I posted HE’s best of the first third of ’16 list too soon. Because I need to add Paddy Breathnach and Mark O’Halloran‘s Viva (Magnolia, 4.29), which I finally saw last night, to the roster. Yes, I’ve been delinquent. I should have seen Viva eight months ago when it played Telluride. But I’m on it now. This Irish-made Oscar submission (even though it’s set entirely in Havana and is spoken in Spanish) may follow a predictable course with a payoff you can see coming from a mile away, but it still does the trick.
Some films know how to turn the tumbler lock just so. This one does that, I swear. You might be suspicious of someone describing a formulaic pupa-into-a butterfly saga as fresh and enlivening, but these are the words that came to mind ten minutes after it began. Have I seen films like Viva before? Yes. But did I believe it, feel it, go with it? Yes. Breathnach’s direction has just the right finesse, O’Halloran’s script is skillfully honed and assured, you can feel and smell the Havana atmosphere in every frame, and the performances are completely persuasive and affecting.

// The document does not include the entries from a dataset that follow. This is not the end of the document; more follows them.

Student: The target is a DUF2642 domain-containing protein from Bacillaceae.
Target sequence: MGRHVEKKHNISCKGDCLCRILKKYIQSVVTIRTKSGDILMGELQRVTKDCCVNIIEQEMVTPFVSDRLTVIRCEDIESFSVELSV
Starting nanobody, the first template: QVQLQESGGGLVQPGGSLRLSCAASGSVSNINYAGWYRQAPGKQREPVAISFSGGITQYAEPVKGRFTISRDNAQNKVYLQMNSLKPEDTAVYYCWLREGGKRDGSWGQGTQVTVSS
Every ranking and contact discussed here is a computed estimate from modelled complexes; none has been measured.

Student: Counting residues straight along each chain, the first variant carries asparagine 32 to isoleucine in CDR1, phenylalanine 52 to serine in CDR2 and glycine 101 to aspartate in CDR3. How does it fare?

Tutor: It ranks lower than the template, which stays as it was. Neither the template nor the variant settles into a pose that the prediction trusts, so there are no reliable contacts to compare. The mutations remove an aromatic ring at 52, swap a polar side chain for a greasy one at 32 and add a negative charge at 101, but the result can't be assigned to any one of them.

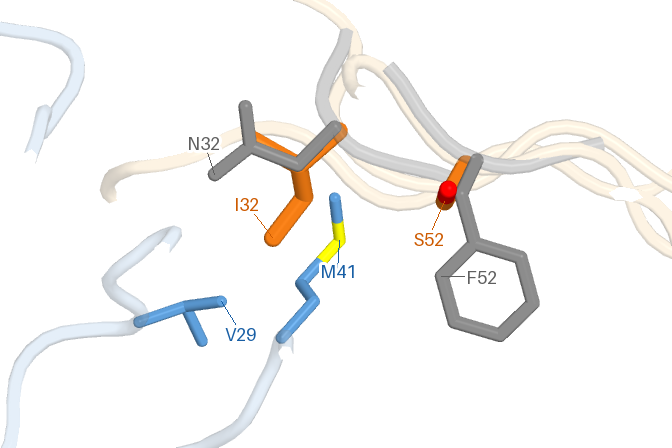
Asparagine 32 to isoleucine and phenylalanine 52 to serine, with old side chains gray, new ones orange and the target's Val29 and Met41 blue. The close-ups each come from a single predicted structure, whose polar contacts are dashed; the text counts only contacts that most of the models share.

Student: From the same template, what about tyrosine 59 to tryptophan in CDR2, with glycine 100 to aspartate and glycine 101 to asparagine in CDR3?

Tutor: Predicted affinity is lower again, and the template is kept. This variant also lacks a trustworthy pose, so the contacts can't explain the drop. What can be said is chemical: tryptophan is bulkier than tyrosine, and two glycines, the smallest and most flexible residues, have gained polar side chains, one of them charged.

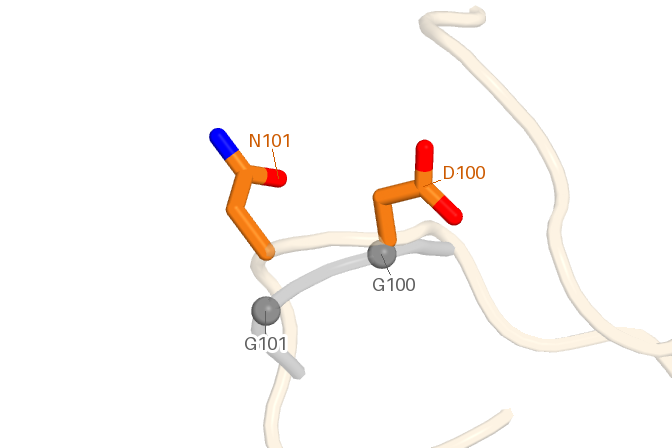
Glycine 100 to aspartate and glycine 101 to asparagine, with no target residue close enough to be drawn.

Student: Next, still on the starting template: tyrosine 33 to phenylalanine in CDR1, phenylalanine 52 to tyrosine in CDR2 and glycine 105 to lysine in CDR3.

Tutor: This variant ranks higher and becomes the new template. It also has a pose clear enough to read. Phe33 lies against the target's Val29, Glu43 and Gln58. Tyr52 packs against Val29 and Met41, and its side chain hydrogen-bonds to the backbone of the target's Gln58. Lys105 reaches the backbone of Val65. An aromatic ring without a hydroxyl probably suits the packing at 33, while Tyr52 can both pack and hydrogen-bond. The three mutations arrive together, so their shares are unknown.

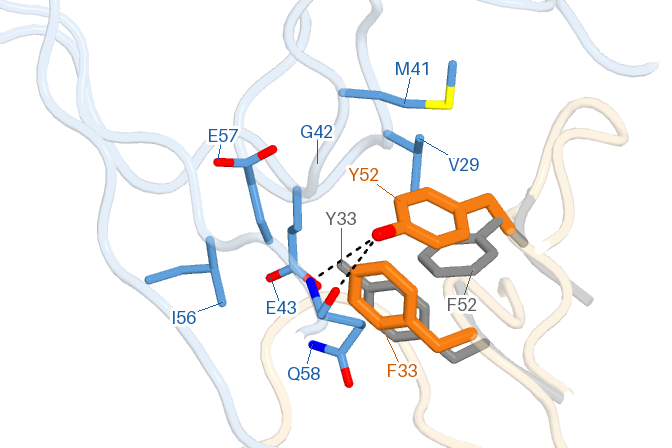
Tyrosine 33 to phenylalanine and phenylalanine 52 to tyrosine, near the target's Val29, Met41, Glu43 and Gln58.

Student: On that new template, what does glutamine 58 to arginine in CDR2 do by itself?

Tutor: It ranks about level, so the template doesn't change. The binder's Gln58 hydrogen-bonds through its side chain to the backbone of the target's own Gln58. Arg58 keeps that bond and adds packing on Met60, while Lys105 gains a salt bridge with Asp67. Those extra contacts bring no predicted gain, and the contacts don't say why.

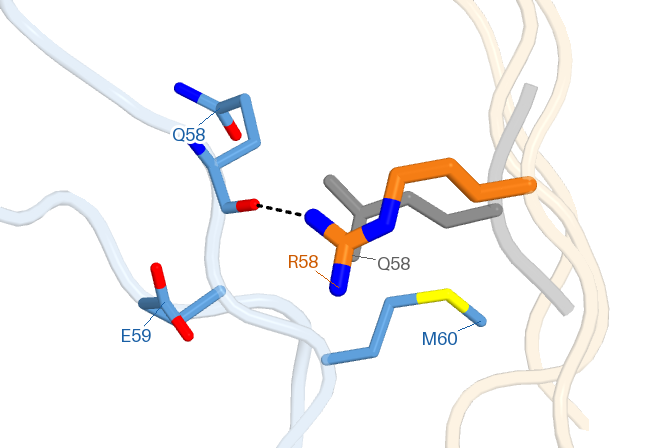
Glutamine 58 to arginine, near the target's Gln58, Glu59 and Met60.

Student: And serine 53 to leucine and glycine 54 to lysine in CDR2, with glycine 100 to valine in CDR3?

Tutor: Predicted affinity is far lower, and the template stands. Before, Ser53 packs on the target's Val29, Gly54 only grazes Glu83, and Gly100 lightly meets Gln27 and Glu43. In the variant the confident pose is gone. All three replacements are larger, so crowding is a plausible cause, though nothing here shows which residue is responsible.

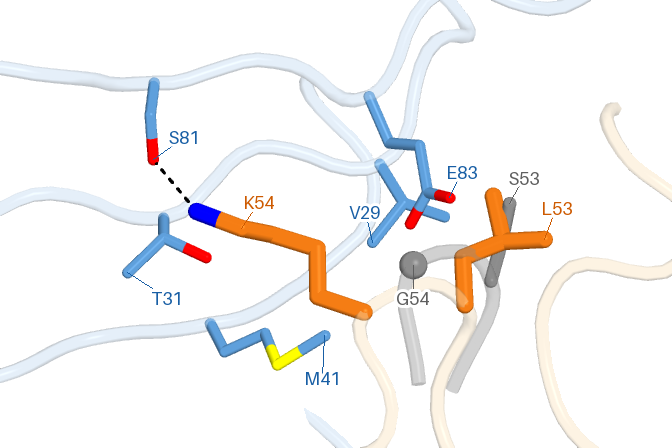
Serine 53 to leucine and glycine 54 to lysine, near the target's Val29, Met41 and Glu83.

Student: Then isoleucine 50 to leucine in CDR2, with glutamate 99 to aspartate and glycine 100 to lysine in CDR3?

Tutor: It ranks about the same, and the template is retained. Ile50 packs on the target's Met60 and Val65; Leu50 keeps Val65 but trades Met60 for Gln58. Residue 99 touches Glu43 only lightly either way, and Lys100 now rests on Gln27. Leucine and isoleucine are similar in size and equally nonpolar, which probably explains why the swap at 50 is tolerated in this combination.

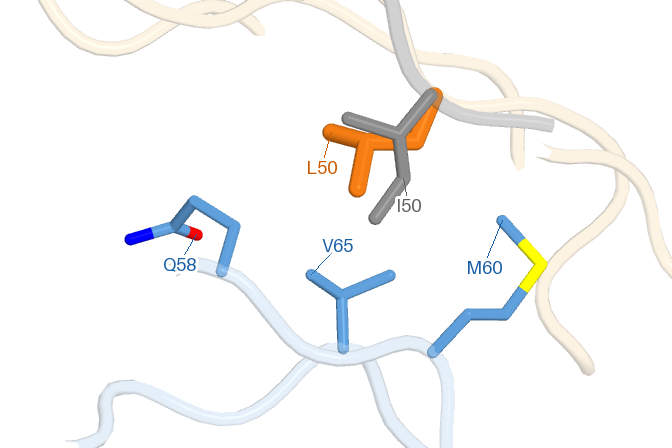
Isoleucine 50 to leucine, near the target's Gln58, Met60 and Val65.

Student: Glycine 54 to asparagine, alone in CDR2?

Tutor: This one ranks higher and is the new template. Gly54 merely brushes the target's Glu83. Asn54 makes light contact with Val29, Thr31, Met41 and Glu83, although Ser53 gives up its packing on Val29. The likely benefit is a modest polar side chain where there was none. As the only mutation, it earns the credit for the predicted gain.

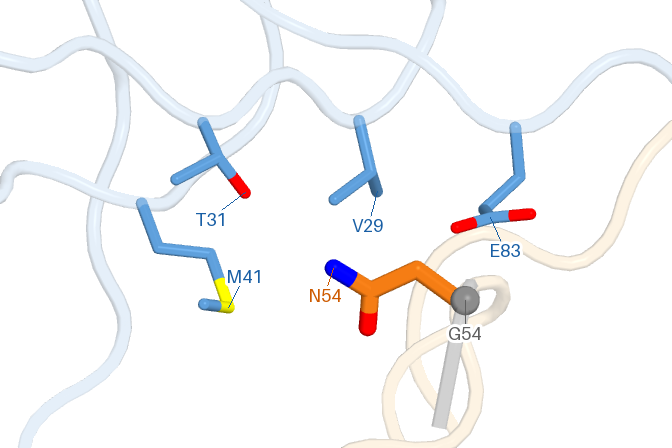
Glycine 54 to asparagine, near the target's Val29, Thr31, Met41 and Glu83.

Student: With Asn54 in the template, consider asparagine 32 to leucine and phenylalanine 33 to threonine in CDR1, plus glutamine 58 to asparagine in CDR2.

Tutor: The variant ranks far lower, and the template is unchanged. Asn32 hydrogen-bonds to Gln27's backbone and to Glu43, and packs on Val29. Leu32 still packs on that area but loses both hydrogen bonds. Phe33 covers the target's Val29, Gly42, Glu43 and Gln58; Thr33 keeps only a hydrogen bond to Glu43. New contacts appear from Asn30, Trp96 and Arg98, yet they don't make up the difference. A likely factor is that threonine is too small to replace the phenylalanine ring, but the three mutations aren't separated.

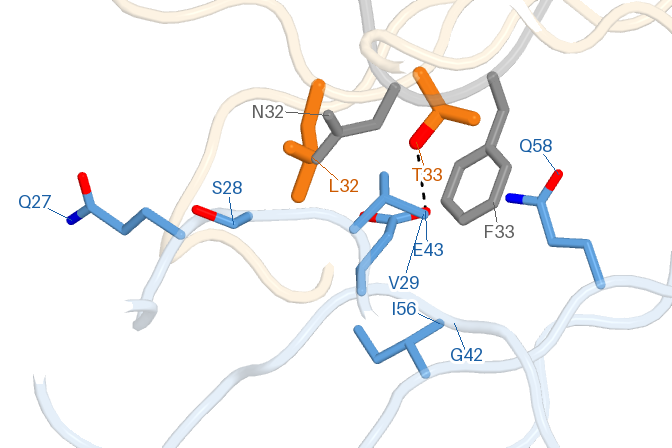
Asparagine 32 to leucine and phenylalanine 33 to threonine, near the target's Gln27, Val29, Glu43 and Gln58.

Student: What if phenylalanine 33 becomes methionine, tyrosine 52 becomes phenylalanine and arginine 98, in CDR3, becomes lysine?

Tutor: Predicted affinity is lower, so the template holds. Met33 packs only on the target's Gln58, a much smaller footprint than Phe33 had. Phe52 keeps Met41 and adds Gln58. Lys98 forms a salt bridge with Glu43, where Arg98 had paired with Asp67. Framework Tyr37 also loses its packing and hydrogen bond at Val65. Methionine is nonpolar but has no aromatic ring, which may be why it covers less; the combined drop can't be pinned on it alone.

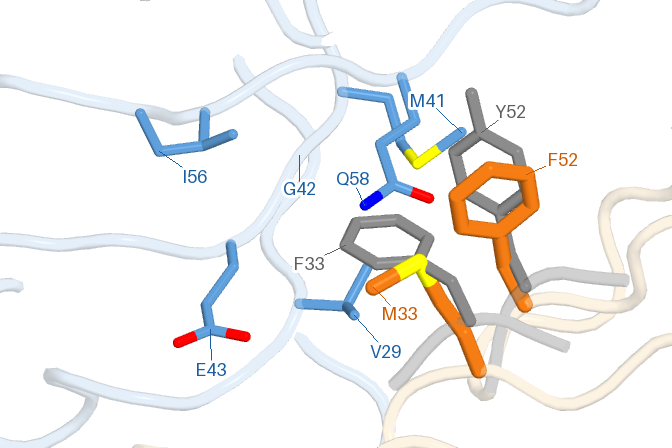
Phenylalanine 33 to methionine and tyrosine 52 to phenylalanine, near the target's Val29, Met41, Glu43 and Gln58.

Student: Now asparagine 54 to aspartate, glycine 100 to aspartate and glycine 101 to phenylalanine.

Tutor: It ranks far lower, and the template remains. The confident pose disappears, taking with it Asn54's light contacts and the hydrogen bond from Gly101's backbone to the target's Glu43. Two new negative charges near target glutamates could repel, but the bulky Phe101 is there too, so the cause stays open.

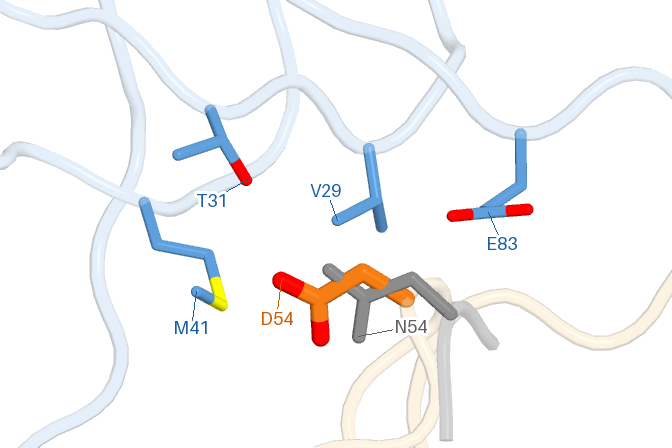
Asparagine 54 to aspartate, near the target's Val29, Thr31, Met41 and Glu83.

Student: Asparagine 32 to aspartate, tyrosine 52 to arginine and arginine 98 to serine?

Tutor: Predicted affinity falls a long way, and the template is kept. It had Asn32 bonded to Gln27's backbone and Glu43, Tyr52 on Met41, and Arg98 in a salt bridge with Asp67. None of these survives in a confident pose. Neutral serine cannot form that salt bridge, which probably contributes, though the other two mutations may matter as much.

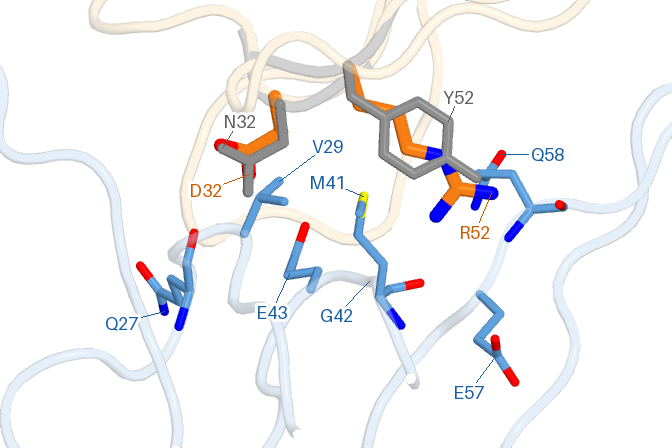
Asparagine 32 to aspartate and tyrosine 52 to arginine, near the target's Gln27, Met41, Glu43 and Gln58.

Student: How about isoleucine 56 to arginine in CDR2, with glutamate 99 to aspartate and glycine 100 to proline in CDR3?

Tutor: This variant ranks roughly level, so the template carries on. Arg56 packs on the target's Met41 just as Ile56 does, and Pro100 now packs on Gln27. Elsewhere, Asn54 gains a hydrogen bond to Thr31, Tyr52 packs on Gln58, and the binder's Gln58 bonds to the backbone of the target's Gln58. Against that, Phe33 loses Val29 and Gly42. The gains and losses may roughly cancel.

It’s about Jesus (Hector Medina), a poor Havana hairdresser with a crew of close-knit friends (mostly drag performers plus an apparent boyfriend who hustles tourists). The plot is basically about how Jesus’s attempts to become a drag-lip-synch star are interrupted when his alcoholic, brutish father (Jorge Perugorría) moves into his apartment after being released from prison. This angry macho dickhead insists that Jesus not work in the club for the usual crap reasons (it’s dishonorable to be gay, effiminacy equals weakness), and for some curious, deep-seated emotional reason Jesus temporarily obliges.